TASK BRIEF: When the line with "We begin with" turns up below, begin repeating exactly, and carry on through the line with "Next comes Asp23→Glu"; no pictures go into the copy.

EXTRACTED DATA:

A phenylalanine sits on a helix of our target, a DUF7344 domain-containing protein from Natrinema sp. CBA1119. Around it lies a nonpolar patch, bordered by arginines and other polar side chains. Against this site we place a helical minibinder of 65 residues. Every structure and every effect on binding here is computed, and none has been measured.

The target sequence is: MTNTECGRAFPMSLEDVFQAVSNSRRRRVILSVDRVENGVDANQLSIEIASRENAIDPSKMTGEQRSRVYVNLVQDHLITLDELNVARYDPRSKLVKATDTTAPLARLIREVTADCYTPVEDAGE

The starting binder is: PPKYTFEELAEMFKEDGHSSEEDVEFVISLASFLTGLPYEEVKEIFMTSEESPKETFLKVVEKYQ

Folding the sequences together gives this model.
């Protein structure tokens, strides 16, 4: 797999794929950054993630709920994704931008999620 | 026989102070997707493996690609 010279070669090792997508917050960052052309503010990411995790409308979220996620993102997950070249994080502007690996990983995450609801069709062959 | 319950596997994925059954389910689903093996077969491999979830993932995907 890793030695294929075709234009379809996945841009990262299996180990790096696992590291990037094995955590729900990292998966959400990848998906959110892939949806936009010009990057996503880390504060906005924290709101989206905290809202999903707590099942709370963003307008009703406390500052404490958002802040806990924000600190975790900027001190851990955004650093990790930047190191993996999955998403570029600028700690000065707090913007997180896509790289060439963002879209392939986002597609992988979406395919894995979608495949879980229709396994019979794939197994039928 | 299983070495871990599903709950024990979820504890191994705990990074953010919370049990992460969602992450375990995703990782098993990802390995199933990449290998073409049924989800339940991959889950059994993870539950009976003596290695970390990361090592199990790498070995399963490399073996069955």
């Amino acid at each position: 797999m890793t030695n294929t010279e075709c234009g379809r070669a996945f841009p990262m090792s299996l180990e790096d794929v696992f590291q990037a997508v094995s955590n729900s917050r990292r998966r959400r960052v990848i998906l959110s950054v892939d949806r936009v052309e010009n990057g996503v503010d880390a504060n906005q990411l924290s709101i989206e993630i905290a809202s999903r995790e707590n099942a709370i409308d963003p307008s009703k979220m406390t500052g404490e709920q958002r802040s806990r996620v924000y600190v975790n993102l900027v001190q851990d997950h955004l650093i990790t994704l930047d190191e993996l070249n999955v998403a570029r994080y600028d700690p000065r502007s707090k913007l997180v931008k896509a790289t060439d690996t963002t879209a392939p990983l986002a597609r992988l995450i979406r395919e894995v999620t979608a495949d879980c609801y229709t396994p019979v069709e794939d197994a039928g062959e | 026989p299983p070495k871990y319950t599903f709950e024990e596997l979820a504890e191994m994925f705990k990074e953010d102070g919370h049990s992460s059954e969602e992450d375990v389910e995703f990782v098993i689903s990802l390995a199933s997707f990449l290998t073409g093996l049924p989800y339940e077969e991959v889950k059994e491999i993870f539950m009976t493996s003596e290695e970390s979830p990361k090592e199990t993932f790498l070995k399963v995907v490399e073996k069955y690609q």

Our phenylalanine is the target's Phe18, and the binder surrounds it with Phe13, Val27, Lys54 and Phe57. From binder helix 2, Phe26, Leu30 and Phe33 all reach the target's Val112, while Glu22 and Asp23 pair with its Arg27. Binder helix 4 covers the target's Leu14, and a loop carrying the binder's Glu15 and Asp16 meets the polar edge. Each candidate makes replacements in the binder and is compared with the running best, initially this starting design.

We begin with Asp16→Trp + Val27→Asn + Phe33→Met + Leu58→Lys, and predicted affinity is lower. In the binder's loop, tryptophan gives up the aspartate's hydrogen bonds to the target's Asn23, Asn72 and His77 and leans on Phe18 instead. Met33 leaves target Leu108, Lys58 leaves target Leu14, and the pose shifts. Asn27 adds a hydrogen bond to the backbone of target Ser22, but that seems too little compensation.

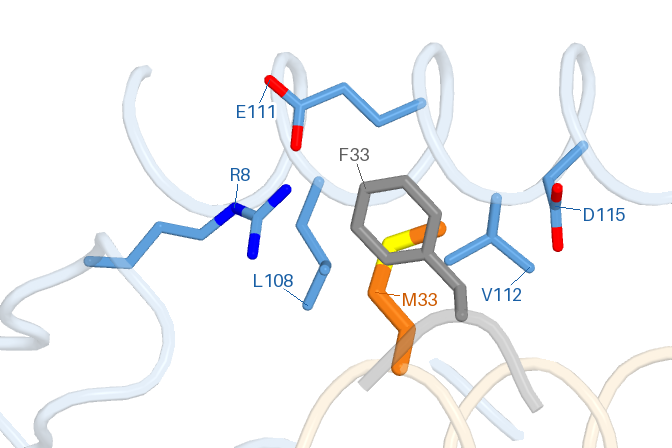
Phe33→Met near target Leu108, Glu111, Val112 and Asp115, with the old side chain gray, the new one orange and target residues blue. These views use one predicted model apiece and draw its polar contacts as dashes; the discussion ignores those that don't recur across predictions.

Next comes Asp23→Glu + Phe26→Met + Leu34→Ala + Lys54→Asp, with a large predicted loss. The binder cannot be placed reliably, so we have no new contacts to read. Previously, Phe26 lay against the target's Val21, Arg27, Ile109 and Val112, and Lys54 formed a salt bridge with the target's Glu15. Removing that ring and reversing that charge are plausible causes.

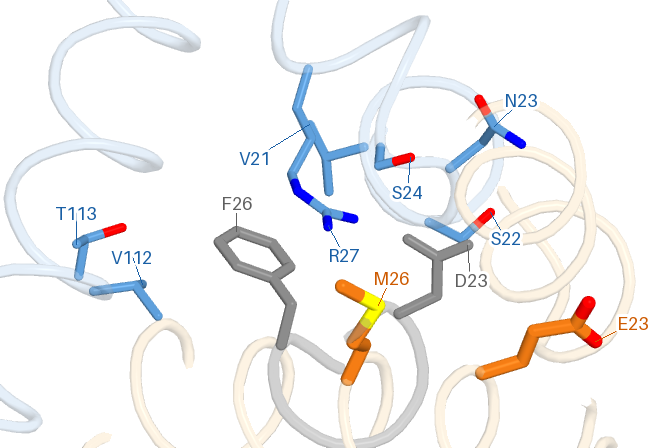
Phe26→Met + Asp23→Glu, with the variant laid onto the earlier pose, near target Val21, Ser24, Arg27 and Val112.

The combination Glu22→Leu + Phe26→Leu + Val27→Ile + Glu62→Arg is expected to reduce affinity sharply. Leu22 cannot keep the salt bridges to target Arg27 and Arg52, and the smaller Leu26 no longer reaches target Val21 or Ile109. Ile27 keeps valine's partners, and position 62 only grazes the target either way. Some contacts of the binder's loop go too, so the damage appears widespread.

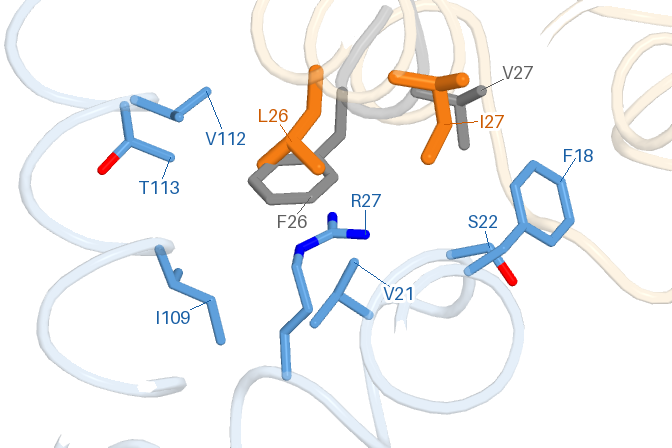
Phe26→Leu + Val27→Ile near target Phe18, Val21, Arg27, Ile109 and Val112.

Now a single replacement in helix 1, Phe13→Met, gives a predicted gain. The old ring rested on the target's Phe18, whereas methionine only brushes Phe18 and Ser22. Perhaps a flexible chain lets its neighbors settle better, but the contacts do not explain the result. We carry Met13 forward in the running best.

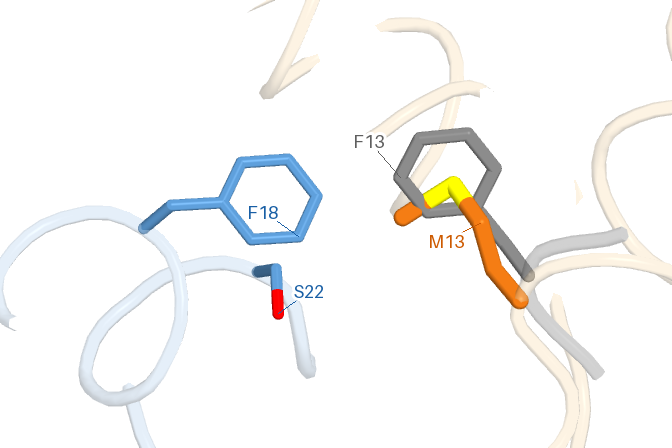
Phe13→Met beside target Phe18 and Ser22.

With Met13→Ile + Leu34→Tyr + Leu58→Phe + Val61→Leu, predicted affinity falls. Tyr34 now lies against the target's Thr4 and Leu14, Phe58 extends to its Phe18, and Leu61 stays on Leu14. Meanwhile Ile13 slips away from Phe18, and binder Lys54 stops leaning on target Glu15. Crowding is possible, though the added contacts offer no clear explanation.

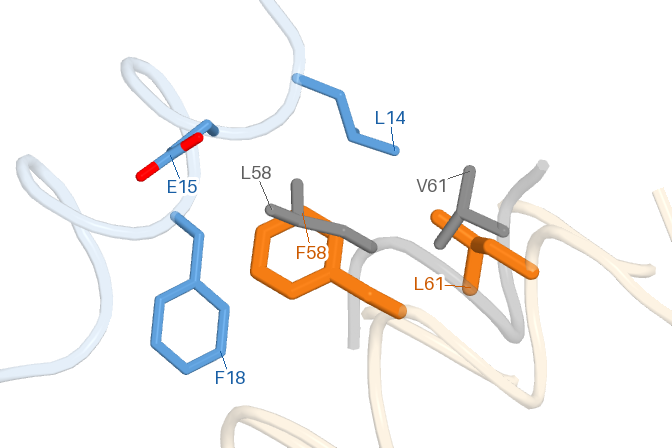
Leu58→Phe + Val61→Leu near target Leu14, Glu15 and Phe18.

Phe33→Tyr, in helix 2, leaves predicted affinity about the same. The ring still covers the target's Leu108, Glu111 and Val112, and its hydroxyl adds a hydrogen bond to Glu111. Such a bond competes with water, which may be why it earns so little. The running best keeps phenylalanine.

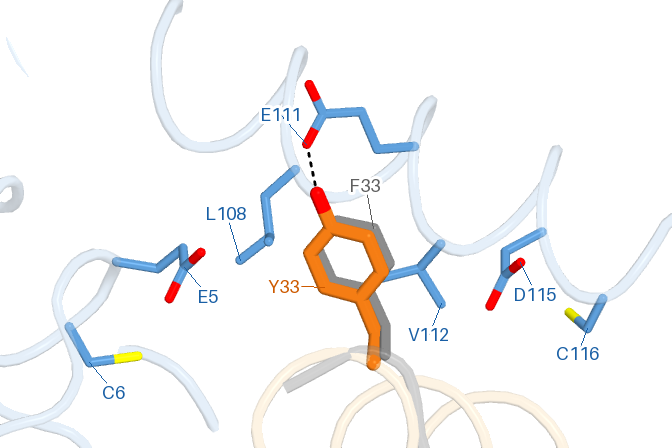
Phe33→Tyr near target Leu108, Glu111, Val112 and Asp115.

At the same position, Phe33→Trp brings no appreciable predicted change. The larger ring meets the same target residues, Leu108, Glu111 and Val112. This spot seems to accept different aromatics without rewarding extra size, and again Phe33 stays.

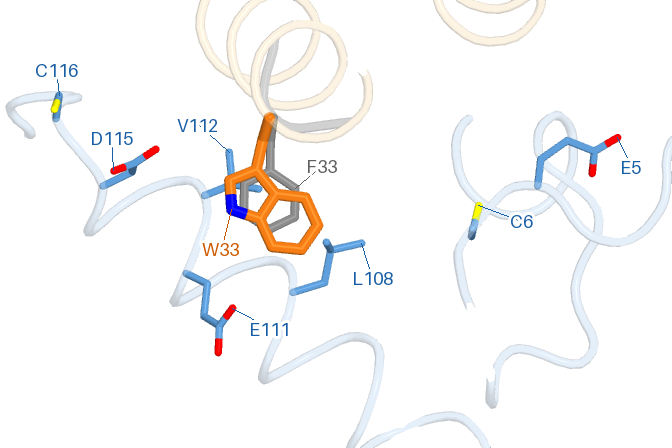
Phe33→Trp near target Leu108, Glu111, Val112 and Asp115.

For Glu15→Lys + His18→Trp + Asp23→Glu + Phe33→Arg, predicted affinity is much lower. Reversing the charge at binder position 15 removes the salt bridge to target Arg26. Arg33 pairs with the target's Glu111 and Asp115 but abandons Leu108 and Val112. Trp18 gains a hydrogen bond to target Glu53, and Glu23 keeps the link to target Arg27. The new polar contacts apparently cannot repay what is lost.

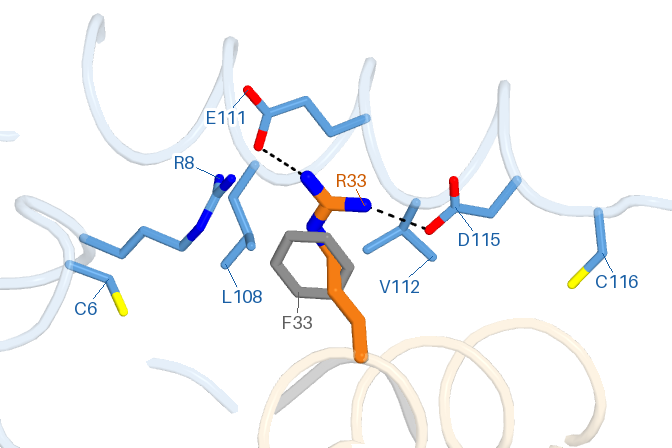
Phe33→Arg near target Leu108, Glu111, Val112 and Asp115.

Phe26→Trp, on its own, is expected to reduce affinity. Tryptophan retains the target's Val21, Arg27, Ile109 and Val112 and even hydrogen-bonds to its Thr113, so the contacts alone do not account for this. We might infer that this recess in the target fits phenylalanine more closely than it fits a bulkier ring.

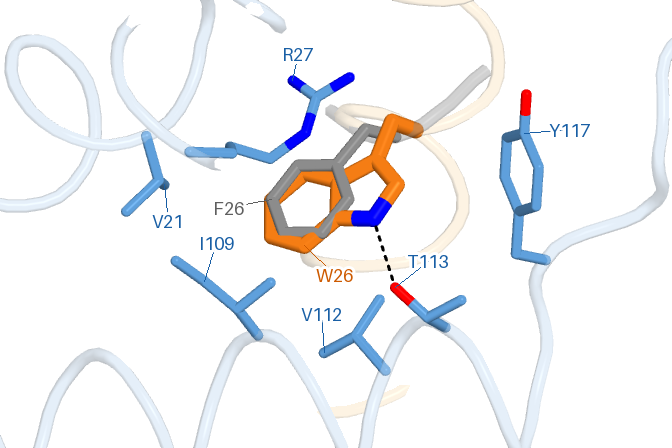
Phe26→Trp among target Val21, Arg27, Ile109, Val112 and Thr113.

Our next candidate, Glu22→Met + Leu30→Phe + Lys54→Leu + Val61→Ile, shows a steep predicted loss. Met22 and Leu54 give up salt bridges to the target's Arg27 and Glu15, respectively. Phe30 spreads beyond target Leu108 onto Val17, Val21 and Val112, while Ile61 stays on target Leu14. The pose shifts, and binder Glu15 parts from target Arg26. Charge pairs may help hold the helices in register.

ANSWER FOR THIS EXERCISE:
We begin with Asp16→Trp + Val27→Asn + Phe33→Met + Leu58→Lys, and predicted affinity is lower. In the binder's loop, tryptophan gives up the aspartate's hydrogen bonds to the target's Asn23, Asn72 and His77 and leans on Phe18 instead. Met33 leaves target Leu108, Lys58 leaves target Leu14, and the pose shifts. Asn27 adds a hydrogen bond to the backbone of target Ser22, but that seems too little compensation.

Phe33→Met near target Leu108, Glu111, Val112 and Asp115, with the old side chain gray, the new one orange and target residues blue. These views use one predicted model apiece and draw its polar contacts as dashes; the discussion ignores those that don't recur across predictions.

Next comes Asp23→Glu + Phe26→Met + Leu34→Ala + Lys54→Asp, with a large predicted loss. The binder cannot be placed reliably, so we have no new contacts to read. Previously, Phe26 lay against the target's Val21, Arg27, Ile109 and Val112, and Lys54 formed a salt bridge with the target's Glu15. Removing that ring and reversing that charge are plausible causes.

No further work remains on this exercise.